::: Records supplied :::

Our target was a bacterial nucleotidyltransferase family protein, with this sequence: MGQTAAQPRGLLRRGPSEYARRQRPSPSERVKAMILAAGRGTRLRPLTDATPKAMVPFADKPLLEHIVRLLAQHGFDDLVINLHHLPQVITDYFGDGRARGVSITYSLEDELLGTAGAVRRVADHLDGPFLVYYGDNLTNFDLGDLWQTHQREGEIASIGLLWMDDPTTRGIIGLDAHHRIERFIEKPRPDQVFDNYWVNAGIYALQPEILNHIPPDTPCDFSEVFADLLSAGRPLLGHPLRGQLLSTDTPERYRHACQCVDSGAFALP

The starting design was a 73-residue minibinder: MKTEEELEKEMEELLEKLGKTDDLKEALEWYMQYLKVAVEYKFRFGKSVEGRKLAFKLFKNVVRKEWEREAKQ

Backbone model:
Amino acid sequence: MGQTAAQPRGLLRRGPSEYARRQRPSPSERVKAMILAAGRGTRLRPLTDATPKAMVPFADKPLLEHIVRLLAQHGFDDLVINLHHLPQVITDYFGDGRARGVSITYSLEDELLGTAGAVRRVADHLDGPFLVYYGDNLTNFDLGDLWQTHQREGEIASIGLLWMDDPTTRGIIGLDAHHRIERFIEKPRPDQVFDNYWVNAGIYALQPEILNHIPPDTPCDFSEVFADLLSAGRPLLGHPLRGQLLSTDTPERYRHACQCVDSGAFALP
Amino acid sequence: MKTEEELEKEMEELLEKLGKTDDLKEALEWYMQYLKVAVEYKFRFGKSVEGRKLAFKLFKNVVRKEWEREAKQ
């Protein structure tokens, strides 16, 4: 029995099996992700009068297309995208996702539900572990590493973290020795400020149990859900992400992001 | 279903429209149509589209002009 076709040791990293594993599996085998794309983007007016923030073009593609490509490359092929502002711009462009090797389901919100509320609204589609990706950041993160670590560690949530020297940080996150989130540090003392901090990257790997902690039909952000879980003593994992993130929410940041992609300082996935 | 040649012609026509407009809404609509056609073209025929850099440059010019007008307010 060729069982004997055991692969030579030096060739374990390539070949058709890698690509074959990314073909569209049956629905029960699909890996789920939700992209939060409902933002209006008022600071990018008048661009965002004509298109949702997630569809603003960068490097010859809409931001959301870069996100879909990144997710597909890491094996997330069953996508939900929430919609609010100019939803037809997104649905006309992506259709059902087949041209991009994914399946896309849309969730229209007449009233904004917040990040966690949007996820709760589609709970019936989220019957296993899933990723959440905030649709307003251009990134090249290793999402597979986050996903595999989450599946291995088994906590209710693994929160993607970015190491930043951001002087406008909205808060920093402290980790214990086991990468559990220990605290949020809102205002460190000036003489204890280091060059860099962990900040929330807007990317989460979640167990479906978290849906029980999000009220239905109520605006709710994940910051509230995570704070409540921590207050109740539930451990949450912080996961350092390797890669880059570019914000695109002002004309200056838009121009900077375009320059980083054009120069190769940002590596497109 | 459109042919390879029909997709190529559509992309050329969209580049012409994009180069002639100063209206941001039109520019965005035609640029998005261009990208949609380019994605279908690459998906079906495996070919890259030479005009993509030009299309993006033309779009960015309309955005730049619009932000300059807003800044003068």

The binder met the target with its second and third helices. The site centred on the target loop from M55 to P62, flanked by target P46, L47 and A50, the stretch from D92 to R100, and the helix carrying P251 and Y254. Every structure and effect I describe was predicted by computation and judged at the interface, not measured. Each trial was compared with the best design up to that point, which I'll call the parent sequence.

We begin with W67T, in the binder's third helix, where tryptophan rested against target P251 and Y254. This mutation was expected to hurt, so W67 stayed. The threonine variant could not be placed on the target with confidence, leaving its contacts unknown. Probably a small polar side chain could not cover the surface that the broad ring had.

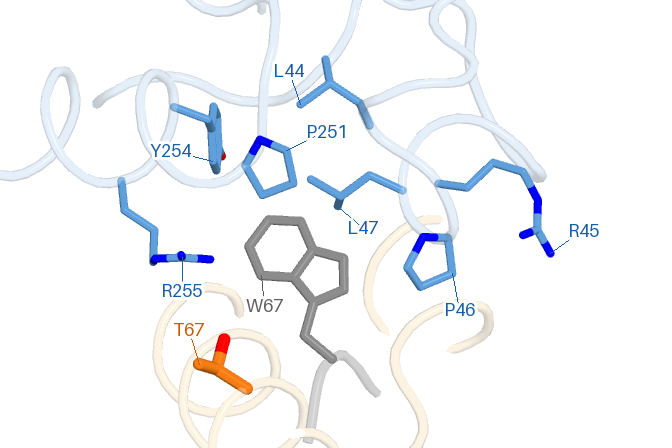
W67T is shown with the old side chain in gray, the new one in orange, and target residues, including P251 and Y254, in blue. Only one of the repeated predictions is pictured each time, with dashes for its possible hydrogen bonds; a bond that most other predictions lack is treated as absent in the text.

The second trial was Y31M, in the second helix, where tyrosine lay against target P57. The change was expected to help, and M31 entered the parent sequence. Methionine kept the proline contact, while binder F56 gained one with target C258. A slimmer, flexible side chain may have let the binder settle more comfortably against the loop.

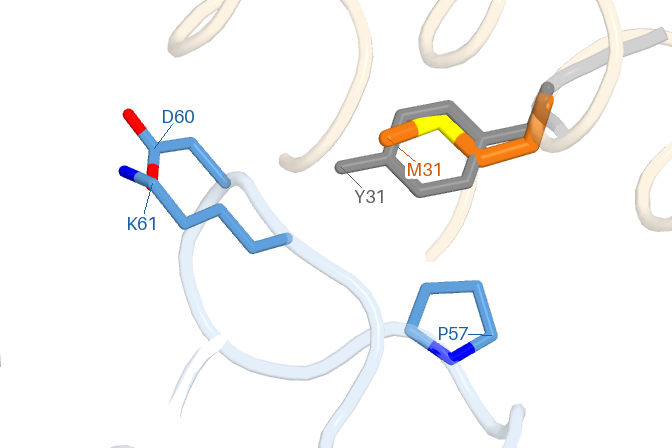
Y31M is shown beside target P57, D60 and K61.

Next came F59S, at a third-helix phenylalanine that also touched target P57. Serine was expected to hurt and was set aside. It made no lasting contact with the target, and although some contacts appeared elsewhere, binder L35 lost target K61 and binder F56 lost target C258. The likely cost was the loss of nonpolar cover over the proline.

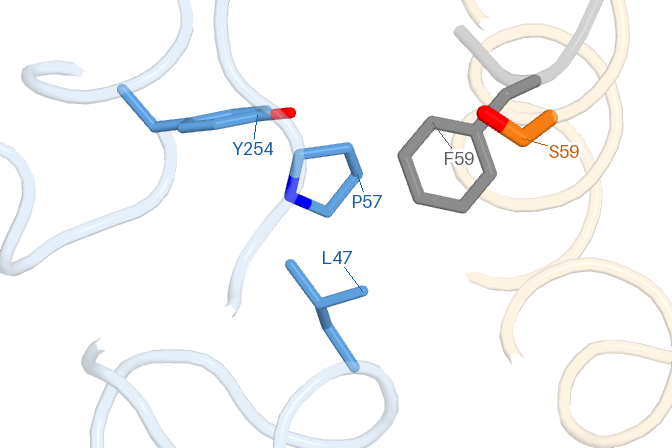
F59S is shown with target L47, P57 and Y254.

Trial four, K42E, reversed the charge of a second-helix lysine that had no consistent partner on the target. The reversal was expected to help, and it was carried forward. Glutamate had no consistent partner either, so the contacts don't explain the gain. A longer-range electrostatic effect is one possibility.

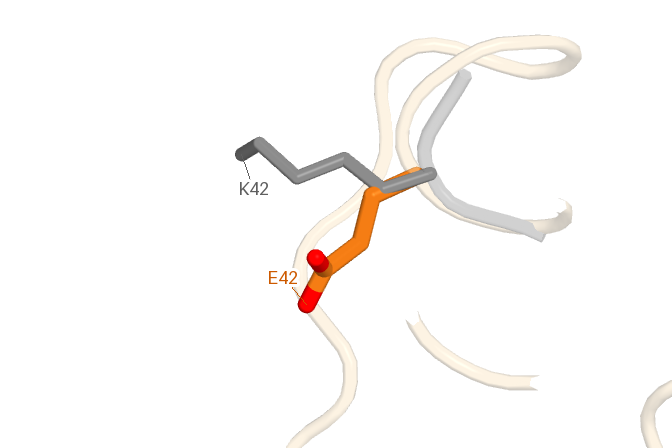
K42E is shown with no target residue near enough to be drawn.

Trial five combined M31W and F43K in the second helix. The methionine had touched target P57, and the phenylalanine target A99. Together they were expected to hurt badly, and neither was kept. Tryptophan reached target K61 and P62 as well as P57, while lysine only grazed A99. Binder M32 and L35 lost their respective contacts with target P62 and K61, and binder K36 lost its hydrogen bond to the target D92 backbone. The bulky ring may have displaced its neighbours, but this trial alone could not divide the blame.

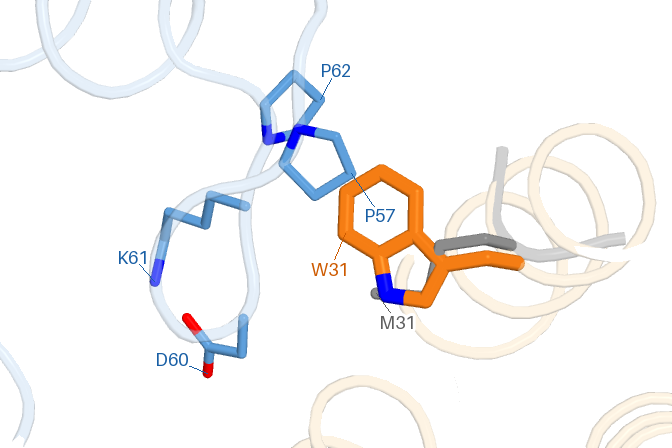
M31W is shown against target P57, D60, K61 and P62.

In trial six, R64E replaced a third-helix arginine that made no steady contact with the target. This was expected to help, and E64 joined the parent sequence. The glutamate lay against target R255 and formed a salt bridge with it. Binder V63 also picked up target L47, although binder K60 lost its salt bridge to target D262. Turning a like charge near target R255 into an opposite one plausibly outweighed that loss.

:::

[Task to complete]: Leave out the pictures and give the rest of the material again, unaltered.

[Solution to this exercise]:
Our target was a bacterial nucleotidyltransferase family protein, with this sequence: MGQTAAQPRGLLRRGPSEYARRQRPSPSERVKAMILAAGRGTRLRPLTDATPKAMVPFADKPLLEHIVRLLAQHGFDDLVINLHHLPQVITDYFGDGRARGVSITYSLEDELLGTAGAVRRVADHLDGPFLVYYGDNLTNFDLGDLWQTHQREGEIASIGLLWMDDPTTRGIIGLDAHHRIERFIEKPRPDQVFDNYWVNAGIYALQPEILNHIPPDTPCDFSEVFADLLSAGRPLLGHPLRGQLLSTDTPERYRHACQCVDSGAFALP

The starting design was a 73-residue minibinder: MKTEEELEKEMEELLEKLGKTDDLKEALEWYMQYLKVAVEYKFRFGKSVEGRKLAFKLFKNVVRKEWEREAKQ

Backbone model:
Amino acid sequence: MGQTAAQPRGLLRRGPSEYARRQRPSPSERVKAMILAAGRGTRLRPLTDATPKAMVPFADKPLLEHIVRLLAQHGFDDLVINLHHLPQVITDYFGDGRARGVSITYSLEDELLGTAGAVRRVADHLDGPFLVYYGDNLTNFDLGDLWQTHQREGEIASIGLLWMDDPTTRGIIGLDAHHRIERFIEKPRPDQVFDNYWVNAGIYALQPEILNHIPPDTPCDFSEVFADLLSAGRPLLGHPLRGQLLSTDTPERYRHACQCVDSGAFALP
Amino acid sequence: MKTEEELEKEMEELLEKLGKTDDLKEALEWYMQYLKVAVEYKFRFGKSVEGRKLAFKLFKNVVRKEWEREAKQ
């Protein structure tokens, strides 16, 4: 029995099996992700009068297309995208996702539900572990590493973290020795400020149990859900992400992001 | 279903429209149509589209002009 076709040791990293594993599996085998794309983007007016923030073009593609490509490359092929502002711009462009090797389901919100509320609204589609990706950041993160670590560690949530020297940080996150989130540090003392901090990257790997902690039909952000879980003593994992993130929410940041992609300082996935 | 040649012609026509407009809404609509056609073209025929850099440059010019007008307010 060729069982004997055991692969030579030096060739374990390539070949058709890698690509074959990314073909569209049956629905029960699909890996789920939700992209939060409902933002209006008022600071990018008048661009965002004509298109949702997630569809603003960068490097010859809409931001959301870069996100879909990144997710597909890491094996997330069953996508939900929430919609609010100019939803037809997104649905006309992506259709059902087949041209991009994914399946896309849309969730229209007449009233904004917040990040966690949007996820709760589609709970019936989220019957296993899933990723959440905030649709307003251009990134090249290793999402597979986050996903595999989450599946291995088994906590209710693994929160993607970015190491930043951001002087406008909205808060920093402290980790214990086991990468559990220990605290949020809102205002460190000036003489204890280091060059860099962990900040929330807007990317989460979640167990479906978290849906029980999000009220239905109520605006709710994940910051509230995570704070409540921590207050109740539930451990949450912080996961350092390797890669880059570019914000695109002002004309200056838009121009900077375009320059980083054009120069190769940002590596497109 | 459109042919390879029909997709190529559509992309050329969209580049012409994009180069002639100063209206941001039109520019965005035609640029998005261009990208949609380019994605279908690459998906079906495996070919890259030479005009993509030009299309993006033309779009960015309309955005730049619009932000300059807003800044003068």

The binder met the target with its second and third helices. The site centred on the target loop from M55 to P62, flanked by target P46, L47 and A50, the stretch from D92 to R100, and the helix carrying P251 and Y254. Every structure and effect I describe was predicted by computation and judged at the interface, not measured. Each trial was compared with the best design up to that point, which I'll call the parent sequence.

We begin with W67T, in the binder's third helix, where tryptophan rested against target P251 and Y254. This mutation was expected to hurt, so W67 stayed. The threonine variant could not be placed on the target with confidence, leaving its contacts unknown. Probably a small polar side chain could not cover the surface that the broad ring had.

W67T is shown with the old side chain in gray, the new one in orange, and target residues, including P251 and Y254, in blue. Only one of the repeated predictions is pictured each time, with dashes for its possible hydrogen bonds; a bond that most other predictions lack is treated as absent in the text.

The second trial was Y31M, in the second helix, where tyrosine lay against target P57. The change was expected to help, and M31 entered the parent sequence. Methionine kept the proline contact, while binder F56 gained one with target C258. A slimmer, flexible side chain may have let the binder settle more comfortably against the loop.

Y31M is shown beside target P57, D60 and K61.

Next came F59S, at a third-helix phenylalanine that also touched target P57. Serine was expected to hurt and was set aside. It made no lasting contact with the target, and although some contacts appeared elsewhere, binder L35 lost target K61 and binder F56 lost target C258. The likely cost was the loss of nonpolar cover over the proline.

F59S is shown with target L47, P57 and Y254.

Trial four, K42E, reversed the charge of a second-helix lysine that had no consistent partner on the target. The reversal was expected to help, and it was carried forward. Glutamate had no consistent partner either, so the contacts don't explain the gain. A longer-range electrostatic effect is one possibility.

K42E is shown with no target residue near enough to be drawn.

Trial five combined M31W and F43K in the second helix. The methionine had touched target P57, and the phenylalanine target A99. Together they were expected to hurt badly, and neither was kept. Tryptophan reached target K61 and P62 as well as P57, while lysine only grazed A99. Binder M32 and L35 lost their respective contacts with target P62 and K61, and binder K36 lost its hydrogen bond to the target D92 backbone. The bulky ring may have displaced its neighbours, but this trial alone could not divide the blame.

M31W is shown against target P57, D60, K61 and P62.

In trial six, R64E replaced a third-helix arginine that made no steady contact with the target. This was expected to help, and E64 joined the parent sequence. The glutamate lay against target R255 and formed a salt bridge with it. Binder V63 also picked up target L47, although binder K60 lost its salt bridge to target D262. Turning a like charge near target R255 into an opposite one plausibly outweighed that loss.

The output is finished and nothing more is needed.